=== The records ===

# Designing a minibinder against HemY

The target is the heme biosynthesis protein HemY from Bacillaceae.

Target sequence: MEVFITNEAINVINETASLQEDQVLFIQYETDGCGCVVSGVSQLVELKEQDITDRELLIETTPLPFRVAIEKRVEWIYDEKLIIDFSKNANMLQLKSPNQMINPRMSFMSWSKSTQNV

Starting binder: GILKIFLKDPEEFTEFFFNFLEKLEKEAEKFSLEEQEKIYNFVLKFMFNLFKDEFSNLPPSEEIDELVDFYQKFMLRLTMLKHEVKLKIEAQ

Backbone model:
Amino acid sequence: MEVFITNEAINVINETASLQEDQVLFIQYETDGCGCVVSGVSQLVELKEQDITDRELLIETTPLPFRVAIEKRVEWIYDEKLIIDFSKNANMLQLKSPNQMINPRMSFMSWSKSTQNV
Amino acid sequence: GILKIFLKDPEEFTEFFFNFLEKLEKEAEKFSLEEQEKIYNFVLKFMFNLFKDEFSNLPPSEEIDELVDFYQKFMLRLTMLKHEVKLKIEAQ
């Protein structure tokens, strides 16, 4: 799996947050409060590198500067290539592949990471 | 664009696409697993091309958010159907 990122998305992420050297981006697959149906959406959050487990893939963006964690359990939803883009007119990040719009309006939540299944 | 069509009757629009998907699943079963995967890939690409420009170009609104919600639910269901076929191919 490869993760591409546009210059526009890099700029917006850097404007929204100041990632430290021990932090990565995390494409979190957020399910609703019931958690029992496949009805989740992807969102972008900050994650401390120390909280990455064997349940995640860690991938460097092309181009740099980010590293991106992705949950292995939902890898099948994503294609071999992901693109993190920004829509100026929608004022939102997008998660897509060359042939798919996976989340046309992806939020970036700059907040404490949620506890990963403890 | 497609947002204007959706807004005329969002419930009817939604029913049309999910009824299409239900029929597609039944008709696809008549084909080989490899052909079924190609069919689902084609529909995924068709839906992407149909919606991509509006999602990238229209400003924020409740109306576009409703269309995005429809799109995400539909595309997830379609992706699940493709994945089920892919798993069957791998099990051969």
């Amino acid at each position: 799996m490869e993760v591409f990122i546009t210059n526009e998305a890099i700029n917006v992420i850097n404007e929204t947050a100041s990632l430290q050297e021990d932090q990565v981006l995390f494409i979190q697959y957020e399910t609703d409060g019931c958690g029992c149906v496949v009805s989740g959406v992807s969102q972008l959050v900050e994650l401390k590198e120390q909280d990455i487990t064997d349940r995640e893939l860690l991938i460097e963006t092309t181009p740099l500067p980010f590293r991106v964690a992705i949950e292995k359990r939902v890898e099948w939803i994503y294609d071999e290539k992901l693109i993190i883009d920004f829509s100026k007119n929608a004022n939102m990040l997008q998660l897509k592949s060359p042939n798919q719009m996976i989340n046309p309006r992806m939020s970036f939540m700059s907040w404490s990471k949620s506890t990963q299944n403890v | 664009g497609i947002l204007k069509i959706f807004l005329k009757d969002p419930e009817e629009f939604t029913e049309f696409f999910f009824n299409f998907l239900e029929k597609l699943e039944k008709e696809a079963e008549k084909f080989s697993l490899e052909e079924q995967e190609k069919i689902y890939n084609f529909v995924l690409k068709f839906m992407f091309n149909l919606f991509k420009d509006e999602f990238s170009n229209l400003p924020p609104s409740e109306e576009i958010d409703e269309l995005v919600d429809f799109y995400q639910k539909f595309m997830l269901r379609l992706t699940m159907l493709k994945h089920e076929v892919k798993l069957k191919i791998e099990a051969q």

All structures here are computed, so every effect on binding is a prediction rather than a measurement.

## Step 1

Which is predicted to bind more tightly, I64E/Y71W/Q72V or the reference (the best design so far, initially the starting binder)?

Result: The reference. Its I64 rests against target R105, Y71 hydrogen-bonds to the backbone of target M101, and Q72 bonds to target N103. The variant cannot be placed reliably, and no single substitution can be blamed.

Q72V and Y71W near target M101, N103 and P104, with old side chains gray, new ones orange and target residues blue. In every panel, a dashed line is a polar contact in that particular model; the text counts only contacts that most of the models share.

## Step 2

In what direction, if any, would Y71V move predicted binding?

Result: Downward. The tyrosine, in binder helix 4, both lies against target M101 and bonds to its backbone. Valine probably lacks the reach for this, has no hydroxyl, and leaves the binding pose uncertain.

===

**Problem to work on**. Copy out each line of the data that includes the string "Result".

**Solution**.
Result: The reference. Its I64 rests against target R105, Y71 hydrogen-bonds to the backbone of target M101, and Q72 bonds to target N103. The variant cannot be placed reliably, and no single substitution can be blamed.
Result: Downward. The tyrosine, in binder helix 4, both lies against target M101 and bonds to its backbone. Valine probably lacks the reach for this, has no hydroxyl, and leaves the binding pose uncertain.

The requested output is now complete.